Neurobiol Dis. 2020 Sep;143:104977. doi: 10.1016/j.nbd.2020.104977. Epub 2020 Jun 16.
7
A Cell-Based High-Throughput Screening Identified Two Compounds that Enhance PINK1-Parkin Signaling.一项基于细胞的高通量筛选鉴定出两种增强PINK1-帕金信号传导的化合物。
iScience. 2020 May 22;23(5):101048. doi: 10.1016/j.isci.2020.101048. Epub 2020 Apr 11.
8
Calcium Imaging of Parvalbumin Neurons in the Dorsal Root Ganglia.背根神经节中 Parvalbumin 神经元的钙成像。
eNeuro. 2019 Aug 1;6(4). doi: 10.1523/ENEURO.0349-18.2019. Print 2019 Jul/Aug.
9
Measuring Sharp Waves and Oscillatory Population Activity With the Genetically Encoded Calcium Indicator GCaMP6f.使用基因编码钙指示剂GCaMP6f测量尖波和振荡群体活动。
Front Cell Neurosci. 2019 Jun 19;13:274. doi: 10.3389/fncel.2019.00274. eCollection 2019.
10
Drivers Specific for Type Ib and Type Is Motor Neurons in .Ib型和Is型运动神经元的特异性驱动因素
G3 (Bethesda). 2019 Feb 7;9(2):453-462. doi: 10.1534/g3.118.200809.
中枢突触前终末富含三磷酸腺苷(ATP),但大多数缺乏线粒体。
PLoS One. 2015 Apr 30;10(4):e0125185. doi: 10.1371/journal.pone.0125185. eCollection 2015.
4
Estimation of presynaptic calcium currents and endogenous calcium buffers at the frog neuromuscular junction with two different calcium fluorescent dyes.使用两种不同的钙荧光染料对青蛙神经肌肉接头处的突触前钙电流和内源性钙缓冲剂进行估计。
Front Synaptic Neurosci. 2015 Jan 7;6:29. doi: 10.3389/fnsyn.2014.00029. eCollection 2014.
5
The role of cAMP in synaptic homeostasis in response to environmental temperature challenges and hyperexcitability mutations.环磷酸腺苷(cAMP)在应对环境温度挑战和兴奋性过高突变时在突触稳态中的作用。
Front Cell Neurosci. 2015 Feb 2;9:10. doi: 10.3389/fncel.2015.00010. eCollection 2015.
6
Putting a finishing touch on GECIs.为基因编码钙指示剂做最后的完善。
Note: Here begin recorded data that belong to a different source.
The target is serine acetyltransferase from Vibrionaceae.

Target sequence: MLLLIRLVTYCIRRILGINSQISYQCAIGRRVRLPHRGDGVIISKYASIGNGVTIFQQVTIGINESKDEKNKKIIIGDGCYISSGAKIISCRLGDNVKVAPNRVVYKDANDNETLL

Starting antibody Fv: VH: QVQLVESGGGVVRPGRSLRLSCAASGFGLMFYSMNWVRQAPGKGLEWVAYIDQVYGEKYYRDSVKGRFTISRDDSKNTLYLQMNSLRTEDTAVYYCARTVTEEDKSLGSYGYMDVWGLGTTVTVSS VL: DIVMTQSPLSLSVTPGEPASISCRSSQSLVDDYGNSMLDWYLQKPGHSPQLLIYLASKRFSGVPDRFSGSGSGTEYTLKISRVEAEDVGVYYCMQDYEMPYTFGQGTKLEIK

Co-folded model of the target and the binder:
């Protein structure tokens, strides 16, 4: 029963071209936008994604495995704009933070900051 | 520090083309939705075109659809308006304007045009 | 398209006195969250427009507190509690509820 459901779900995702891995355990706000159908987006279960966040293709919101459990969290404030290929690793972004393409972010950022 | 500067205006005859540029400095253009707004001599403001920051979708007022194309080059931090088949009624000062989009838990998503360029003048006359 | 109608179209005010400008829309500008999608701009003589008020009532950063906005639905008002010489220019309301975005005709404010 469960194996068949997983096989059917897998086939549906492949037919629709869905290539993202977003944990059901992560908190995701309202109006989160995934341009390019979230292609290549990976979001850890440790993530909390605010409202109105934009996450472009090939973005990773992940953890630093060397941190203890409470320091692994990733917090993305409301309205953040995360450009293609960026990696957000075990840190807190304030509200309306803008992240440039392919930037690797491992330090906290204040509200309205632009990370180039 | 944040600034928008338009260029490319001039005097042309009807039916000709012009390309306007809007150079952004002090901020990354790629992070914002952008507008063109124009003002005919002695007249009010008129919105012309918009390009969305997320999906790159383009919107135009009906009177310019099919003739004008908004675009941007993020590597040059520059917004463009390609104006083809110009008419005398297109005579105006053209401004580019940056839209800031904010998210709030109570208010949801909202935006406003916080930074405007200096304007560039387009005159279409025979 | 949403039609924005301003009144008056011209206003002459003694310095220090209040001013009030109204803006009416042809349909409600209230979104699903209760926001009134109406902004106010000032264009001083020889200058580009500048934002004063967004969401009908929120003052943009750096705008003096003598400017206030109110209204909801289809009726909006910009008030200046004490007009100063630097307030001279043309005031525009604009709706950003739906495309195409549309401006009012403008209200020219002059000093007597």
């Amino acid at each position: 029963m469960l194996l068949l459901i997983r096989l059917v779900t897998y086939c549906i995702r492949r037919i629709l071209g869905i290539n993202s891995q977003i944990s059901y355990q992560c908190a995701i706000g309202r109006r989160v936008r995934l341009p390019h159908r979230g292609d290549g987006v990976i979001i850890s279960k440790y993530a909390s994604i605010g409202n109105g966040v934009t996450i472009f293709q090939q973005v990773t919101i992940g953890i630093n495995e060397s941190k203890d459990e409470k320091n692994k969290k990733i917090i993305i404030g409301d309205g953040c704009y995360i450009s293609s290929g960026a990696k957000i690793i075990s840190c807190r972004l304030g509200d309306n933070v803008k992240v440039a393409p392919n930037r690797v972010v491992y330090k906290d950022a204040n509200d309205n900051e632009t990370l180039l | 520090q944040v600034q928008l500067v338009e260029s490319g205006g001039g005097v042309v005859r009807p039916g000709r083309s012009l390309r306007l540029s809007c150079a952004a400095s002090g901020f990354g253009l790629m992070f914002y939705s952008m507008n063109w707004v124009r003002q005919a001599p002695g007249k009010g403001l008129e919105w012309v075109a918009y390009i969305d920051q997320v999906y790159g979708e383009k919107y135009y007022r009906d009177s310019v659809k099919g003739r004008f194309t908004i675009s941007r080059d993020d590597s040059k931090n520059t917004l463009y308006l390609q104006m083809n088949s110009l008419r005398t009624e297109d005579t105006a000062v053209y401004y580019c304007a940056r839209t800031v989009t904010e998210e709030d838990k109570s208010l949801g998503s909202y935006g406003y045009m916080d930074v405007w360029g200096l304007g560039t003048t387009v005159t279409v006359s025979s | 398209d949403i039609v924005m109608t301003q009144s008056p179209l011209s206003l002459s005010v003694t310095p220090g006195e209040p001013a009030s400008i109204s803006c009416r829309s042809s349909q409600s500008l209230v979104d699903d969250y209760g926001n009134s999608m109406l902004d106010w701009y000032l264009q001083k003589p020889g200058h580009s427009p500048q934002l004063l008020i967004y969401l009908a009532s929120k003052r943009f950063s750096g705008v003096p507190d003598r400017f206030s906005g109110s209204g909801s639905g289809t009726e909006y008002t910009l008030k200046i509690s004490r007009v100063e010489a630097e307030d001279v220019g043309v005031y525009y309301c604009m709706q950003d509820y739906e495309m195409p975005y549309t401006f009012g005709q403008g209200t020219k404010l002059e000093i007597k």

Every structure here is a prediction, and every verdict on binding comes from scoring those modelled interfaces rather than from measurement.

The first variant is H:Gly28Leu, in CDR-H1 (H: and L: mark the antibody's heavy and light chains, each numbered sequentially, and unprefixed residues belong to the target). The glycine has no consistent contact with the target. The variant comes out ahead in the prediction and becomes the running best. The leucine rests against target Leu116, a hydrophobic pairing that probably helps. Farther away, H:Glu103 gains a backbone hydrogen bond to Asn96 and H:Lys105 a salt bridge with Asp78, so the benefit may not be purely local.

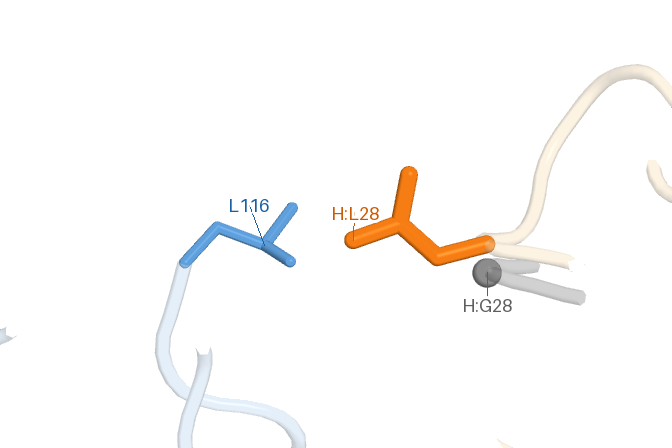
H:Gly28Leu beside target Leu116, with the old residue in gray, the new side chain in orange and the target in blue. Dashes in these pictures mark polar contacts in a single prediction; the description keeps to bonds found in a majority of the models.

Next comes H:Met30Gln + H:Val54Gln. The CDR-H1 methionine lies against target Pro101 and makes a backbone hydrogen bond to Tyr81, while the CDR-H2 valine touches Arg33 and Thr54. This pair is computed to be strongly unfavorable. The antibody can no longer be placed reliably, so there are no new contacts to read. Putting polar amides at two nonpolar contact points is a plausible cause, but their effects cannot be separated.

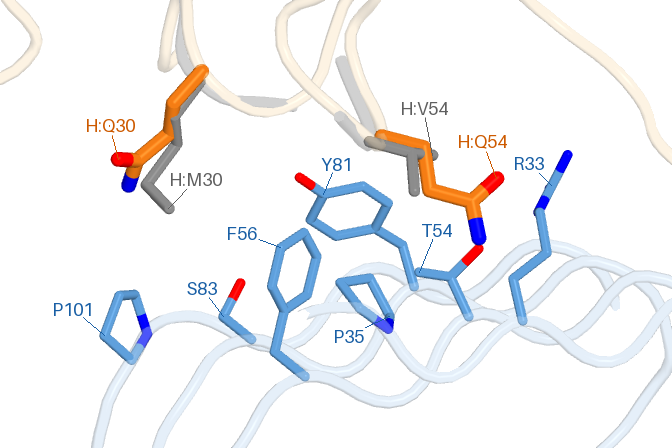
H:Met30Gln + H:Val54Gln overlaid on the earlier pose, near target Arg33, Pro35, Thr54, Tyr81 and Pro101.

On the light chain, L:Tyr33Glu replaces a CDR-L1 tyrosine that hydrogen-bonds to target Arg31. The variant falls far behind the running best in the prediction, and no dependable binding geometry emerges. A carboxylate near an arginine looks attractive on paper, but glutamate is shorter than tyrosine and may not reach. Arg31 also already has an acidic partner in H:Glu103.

Front Mol Neurosci. 2014 Nov 18;7:88. doi: 10.3389/fnmol.2014.00088. eCollection 2014.
7
Simultaneous cellular-resolution optical perturbation and imaging of place cell firing fields.同时实现细胞分辨率的光扰动和位置细胞发射场的成像。
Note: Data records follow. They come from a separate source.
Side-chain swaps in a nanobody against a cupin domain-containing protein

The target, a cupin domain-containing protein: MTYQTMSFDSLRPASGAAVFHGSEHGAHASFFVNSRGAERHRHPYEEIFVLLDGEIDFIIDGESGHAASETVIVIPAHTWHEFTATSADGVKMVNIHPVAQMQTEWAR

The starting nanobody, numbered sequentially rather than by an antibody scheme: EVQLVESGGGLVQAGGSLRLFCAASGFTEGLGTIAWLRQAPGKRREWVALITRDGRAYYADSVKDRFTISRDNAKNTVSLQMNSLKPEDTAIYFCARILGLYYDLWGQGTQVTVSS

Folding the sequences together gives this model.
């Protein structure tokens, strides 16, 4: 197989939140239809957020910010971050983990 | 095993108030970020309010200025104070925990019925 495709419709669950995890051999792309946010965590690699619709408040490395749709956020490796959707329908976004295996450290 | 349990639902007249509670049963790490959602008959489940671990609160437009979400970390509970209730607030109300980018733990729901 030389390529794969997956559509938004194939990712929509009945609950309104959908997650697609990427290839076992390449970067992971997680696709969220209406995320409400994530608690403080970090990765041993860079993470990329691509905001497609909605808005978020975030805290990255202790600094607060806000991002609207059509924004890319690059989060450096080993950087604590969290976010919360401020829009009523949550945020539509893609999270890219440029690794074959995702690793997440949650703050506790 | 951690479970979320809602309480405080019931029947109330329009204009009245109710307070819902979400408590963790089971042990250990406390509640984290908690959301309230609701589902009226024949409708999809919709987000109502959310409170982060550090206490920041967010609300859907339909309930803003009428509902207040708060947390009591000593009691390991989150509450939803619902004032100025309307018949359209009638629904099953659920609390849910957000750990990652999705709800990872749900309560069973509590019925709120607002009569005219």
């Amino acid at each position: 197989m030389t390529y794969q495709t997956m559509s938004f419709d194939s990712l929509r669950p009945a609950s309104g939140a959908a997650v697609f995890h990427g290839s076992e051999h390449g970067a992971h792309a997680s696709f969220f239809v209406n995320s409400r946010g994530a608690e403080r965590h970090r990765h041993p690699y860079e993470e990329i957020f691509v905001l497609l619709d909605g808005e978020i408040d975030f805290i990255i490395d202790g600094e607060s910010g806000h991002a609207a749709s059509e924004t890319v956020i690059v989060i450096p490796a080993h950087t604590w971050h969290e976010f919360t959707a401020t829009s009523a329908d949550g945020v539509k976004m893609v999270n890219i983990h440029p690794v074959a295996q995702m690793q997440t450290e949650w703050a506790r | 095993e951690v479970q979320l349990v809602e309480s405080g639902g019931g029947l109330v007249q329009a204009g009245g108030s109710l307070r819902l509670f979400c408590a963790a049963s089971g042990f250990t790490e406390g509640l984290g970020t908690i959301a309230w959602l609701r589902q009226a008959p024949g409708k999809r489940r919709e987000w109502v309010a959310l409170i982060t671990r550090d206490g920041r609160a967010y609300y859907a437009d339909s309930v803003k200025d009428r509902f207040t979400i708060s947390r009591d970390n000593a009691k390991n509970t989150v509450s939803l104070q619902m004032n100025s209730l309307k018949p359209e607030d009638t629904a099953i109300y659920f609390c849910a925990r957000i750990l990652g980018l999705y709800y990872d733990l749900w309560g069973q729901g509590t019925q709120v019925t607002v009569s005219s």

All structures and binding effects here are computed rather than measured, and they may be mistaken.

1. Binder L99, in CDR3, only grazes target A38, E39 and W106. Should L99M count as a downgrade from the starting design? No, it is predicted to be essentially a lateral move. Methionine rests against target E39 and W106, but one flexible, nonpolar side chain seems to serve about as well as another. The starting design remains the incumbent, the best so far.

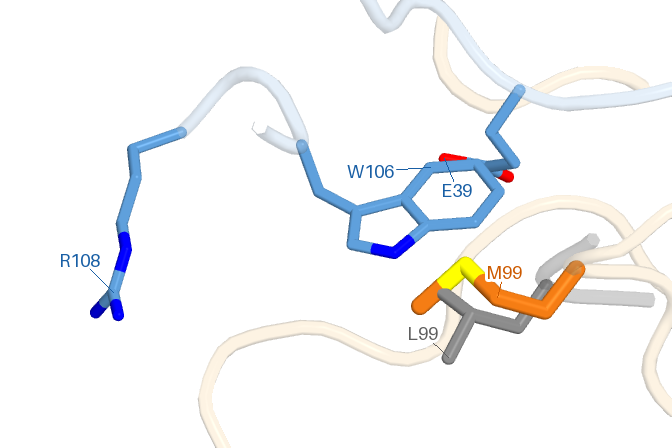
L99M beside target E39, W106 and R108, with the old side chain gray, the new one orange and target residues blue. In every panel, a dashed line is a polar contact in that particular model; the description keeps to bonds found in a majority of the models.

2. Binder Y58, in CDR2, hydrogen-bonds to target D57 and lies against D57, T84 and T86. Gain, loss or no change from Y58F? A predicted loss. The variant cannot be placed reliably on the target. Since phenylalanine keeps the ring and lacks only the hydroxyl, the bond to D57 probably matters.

Nat Neurosci. 2014 Dec;17(12):1816-24. doi: 10.1038/nn.3866. Epub 2014 Nov 17.
8
Genetic and functional studies implicate synaptic overgrowth and ring gland cAMP/PKA signaling defects in the Drosophila melanogaster neurofibromatosis-1 growth deficiency.遗传和功能研究表明,果蝇神经纤维瘤病 1 生长缺陷与突触过度生长和环咽腺 cAMP/PKA 信号缺陷有关。
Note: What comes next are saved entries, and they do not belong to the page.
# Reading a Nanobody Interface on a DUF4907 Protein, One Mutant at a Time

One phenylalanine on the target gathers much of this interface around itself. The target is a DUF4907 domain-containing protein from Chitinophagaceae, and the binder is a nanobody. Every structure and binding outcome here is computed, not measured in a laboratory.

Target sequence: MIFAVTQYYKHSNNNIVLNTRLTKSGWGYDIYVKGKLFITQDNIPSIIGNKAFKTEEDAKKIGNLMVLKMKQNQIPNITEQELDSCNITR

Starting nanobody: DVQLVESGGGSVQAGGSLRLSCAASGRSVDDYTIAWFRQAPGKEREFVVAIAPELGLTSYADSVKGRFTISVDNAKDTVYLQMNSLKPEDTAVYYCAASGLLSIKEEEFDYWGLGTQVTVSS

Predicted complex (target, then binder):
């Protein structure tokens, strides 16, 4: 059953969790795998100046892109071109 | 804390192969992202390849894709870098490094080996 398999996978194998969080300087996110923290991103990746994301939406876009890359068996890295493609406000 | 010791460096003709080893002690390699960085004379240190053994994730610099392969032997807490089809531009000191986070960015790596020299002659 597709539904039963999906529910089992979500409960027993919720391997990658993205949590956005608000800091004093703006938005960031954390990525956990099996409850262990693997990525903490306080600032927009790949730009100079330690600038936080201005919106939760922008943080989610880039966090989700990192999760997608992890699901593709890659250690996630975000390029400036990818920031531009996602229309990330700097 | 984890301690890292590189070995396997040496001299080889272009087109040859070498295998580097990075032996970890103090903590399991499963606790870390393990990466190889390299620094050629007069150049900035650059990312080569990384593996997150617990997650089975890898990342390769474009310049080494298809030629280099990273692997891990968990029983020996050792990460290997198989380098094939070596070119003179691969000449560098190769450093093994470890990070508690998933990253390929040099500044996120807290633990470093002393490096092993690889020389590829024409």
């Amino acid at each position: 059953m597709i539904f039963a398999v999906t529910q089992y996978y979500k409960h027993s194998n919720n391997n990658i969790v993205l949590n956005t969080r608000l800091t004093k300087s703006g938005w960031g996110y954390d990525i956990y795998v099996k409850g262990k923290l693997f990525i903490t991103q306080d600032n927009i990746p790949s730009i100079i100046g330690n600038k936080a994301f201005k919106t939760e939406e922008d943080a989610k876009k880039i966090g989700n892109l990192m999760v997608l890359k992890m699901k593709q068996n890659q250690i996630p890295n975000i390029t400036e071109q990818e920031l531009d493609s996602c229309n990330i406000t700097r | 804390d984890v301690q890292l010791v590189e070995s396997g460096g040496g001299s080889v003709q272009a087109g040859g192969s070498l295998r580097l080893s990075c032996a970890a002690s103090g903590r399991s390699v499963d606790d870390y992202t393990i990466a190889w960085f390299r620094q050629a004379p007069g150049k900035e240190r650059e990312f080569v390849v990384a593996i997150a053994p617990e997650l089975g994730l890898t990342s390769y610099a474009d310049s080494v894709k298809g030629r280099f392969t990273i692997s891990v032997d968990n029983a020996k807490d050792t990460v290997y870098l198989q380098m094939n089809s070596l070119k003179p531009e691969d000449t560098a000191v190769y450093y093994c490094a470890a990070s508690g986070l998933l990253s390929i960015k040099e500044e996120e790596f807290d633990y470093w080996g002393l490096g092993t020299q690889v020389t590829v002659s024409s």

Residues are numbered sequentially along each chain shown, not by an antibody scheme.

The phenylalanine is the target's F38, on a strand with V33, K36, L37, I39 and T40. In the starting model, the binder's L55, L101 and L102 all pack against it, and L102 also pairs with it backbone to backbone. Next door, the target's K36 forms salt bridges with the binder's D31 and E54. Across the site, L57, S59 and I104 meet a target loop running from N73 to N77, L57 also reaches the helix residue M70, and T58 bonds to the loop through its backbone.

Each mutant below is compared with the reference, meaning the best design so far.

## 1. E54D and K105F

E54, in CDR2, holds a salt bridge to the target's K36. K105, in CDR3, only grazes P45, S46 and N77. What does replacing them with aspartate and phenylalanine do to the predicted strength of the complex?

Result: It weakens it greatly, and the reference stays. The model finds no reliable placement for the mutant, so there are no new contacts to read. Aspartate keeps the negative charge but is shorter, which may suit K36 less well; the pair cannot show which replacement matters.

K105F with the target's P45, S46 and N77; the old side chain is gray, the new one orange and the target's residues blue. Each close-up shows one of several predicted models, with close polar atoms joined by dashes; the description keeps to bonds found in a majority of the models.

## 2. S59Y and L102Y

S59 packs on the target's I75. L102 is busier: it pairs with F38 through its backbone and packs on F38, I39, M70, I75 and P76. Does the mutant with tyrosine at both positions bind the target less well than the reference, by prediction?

PLoS Genet. 2013 Nov;9(11):e1003958. doi: 10.1371/journal.pgen.1003958. Epub 2013 Nov 21.
9
Retrograde BMP signaling at the synapse: a permissive signal for synapse maturation and activity-dependent plasticity.突触中的逆行 BMP 信号:促进突触成熟和活动依赖性可塑性的许可信号。
J Neurosci. 2013 Nov 6;33(45):17937-50. doi: 10.1523/JNEUROSCI.6075-11.2013.
10
Spontaneous and evoked release are independently regulated at individual active zones.自发释放和诱发释放在各个活性区独立调节。
J Neurosci. 2013 Oct 30;33(44):17253-63. doi: 10.1523/JNEUROSCI.3334-13.2013.